Talent is cheaper than table salt. What separates the talented individual from the successful one is a lot of hard work.


The following paragraphs are from student papers and contain representative errors common to all first essays. PLEASE PAY CLOSE ATTENTION TO HOW ONE MIGHT SOLVE THESE ERRORS WITH EDITING AND/OR REVISION.

The following paragraph has serious editing errors; however, despite the sentence fragment and lack of exact or varied wording, the paragraph is basically fluent. 

        As young adults our generation will face many struggles, challenges, and obstacles. As we become adults we will be forced to face the many obstacles we've watched our parents and elders deal with our entire lives. Facing struggles such as obtaining a degree, keeping good credit and maintaining it, maintaining healthy relationships, and finding a stable well-paying job. You will have to learn how to balance all of the struggles of your adult life to become a more independent, successful, and well-rounded adult.

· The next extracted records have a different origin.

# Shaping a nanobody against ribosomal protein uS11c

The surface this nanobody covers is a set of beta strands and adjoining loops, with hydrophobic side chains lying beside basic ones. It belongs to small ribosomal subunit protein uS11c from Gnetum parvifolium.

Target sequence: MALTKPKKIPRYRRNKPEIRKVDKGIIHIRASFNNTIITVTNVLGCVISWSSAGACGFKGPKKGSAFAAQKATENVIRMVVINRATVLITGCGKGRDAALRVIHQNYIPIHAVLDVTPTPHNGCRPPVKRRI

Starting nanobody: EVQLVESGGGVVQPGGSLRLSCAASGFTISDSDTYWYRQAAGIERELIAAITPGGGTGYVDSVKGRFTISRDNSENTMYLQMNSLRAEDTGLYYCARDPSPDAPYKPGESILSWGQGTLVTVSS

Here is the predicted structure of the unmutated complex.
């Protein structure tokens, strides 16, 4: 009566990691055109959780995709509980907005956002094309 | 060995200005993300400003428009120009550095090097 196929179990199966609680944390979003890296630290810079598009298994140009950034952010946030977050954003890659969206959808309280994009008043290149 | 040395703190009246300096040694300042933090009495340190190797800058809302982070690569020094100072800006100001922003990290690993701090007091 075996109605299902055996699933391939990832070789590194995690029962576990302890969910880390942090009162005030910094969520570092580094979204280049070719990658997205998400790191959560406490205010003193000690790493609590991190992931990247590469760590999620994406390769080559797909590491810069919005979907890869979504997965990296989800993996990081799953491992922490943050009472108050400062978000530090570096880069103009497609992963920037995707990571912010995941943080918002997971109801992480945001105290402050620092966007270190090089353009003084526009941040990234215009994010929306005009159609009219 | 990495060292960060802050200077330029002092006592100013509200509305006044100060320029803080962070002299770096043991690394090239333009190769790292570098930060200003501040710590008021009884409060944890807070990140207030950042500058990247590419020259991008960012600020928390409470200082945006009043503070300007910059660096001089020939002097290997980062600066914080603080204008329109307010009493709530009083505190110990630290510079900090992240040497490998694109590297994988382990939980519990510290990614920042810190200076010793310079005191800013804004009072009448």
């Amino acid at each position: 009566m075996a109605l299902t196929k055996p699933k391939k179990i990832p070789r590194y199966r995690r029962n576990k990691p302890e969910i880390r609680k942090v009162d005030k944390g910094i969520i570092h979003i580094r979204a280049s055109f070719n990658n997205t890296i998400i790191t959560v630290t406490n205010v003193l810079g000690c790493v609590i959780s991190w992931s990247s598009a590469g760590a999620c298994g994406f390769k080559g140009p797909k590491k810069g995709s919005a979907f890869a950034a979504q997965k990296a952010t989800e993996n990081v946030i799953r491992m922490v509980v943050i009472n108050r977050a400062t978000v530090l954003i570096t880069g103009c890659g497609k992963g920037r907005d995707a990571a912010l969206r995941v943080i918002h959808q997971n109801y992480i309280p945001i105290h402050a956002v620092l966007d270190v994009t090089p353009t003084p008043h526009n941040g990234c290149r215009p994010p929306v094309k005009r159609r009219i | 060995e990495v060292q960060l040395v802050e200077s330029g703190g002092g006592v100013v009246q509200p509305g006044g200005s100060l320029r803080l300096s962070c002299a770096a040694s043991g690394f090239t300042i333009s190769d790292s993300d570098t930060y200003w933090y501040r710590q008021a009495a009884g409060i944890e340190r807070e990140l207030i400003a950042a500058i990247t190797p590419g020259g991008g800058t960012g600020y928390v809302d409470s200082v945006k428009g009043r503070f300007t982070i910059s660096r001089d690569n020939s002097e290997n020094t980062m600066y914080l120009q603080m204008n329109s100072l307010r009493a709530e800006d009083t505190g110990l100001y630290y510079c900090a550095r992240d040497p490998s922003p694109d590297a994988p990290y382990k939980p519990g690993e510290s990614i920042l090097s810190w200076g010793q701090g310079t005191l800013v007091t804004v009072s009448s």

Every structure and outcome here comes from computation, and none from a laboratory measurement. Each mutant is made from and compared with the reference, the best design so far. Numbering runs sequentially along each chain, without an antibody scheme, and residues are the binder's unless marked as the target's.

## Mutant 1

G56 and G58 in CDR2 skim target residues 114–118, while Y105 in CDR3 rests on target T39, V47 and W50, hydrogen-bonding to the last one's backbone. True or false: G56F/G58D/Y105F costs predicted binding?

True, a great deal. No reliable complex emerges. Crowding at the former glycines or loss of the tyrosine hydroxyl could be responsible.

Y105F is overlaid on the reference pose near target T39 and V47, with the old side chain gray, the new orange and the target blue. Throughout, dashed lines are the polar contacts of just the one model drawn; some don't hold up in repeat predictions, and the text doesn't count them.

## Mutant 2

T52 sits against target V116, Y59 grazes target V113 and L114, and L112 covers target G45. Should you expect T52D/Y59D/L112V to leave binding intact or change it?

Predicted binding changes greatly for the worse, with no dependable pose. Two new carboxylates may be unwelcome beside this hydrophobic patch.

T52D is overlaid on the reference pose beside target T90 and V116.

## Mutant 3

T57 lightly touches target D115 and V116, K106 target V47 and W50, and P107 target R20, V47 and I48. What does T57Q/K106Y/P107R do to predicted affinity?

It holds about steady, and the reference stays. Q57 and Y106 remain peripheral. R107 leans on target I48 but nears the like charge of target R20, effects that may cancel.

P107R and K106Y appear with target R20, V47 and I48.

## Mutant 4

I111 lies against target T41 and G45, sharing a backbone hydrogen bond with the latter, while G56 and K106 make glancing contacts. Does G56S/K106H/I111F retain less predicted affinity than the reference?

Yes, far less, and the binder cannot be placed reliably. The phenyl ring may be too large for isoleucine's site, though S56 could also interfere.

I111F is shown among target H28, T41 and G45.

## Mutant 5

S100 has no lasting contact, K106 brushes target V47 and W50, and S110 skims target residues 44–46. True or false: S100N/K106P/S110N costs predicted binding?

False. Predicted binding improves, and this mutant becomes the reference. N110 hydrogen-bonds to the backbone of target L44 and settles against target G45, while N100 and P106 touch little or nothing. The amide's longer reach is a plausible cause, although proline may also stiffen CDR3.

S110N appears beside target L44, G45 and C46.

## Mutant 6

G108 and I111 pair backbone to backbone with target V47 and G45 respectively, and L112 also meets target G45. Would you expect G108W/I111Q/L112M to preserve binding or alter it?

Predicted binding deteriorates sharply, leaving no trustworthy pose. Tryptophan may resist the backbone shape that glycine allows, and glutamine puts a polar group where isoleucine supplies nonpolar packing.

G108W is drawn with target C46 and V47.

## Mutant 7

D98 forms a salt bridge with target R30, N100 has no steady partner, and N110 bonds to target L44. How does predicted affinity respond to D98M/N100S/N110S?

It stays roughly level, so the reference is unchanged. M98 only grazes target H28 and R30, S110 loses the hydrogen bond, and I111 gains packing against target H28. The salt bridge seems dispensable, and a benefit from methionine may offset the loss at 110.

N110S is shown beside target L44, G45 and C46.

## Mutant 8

The following paragraphs needs work on exact wording, some revision, and basic editing:

         Life has its ups and downs, but it's all in the way you look at it. Growing up I was very optimistic about life, but as I got older and realized there were challenges, it changed the way I viewed at life. Change, illness and loss are three things that changed my outlook on things, causing me to look at events in a more pessimistic way; and because of the events that have taken place I know this is something I need to work on.


The two following opening paragraphs need serious REVISION as well as editing:

          Like most people living from the states, I've lived in this country my whole life, and have never even ventured into another country. This county is all I know, and being such a large and patriotic country, is all the love this country gets truly deserved? It varies, depending the view being used.
      
         Every generation faces its own unique and challenging problems. Generations of the past had world wars, The Great Depression, and other unique challenges. Today our generation faces unforeseen problems by our ancestors. Today, society has to conquer problems like a forever changing job market, technology, advancements, and problems caused by generations before us.

Body Paragraph developed with generalization—NO specific examples; awkward, confusing sentences; errors in exact wording. 

Lately, police officers have been in headline news for some really negative situations. When I think of a police officer, I imagine someone keeping the streets of America safe. Shooting young teens has come to something repetitive in this profession. Most recently two young African American males have had their lives taking away by a police officer. I always place myself in someone else’s shoes when looking at their situation. I feel the pain of the family and the loss dealt with. I really believe the streets of America have never really been safe. Through the civil rights movement to September 11, 2001, as a country we still strong but as a unit we are slacking.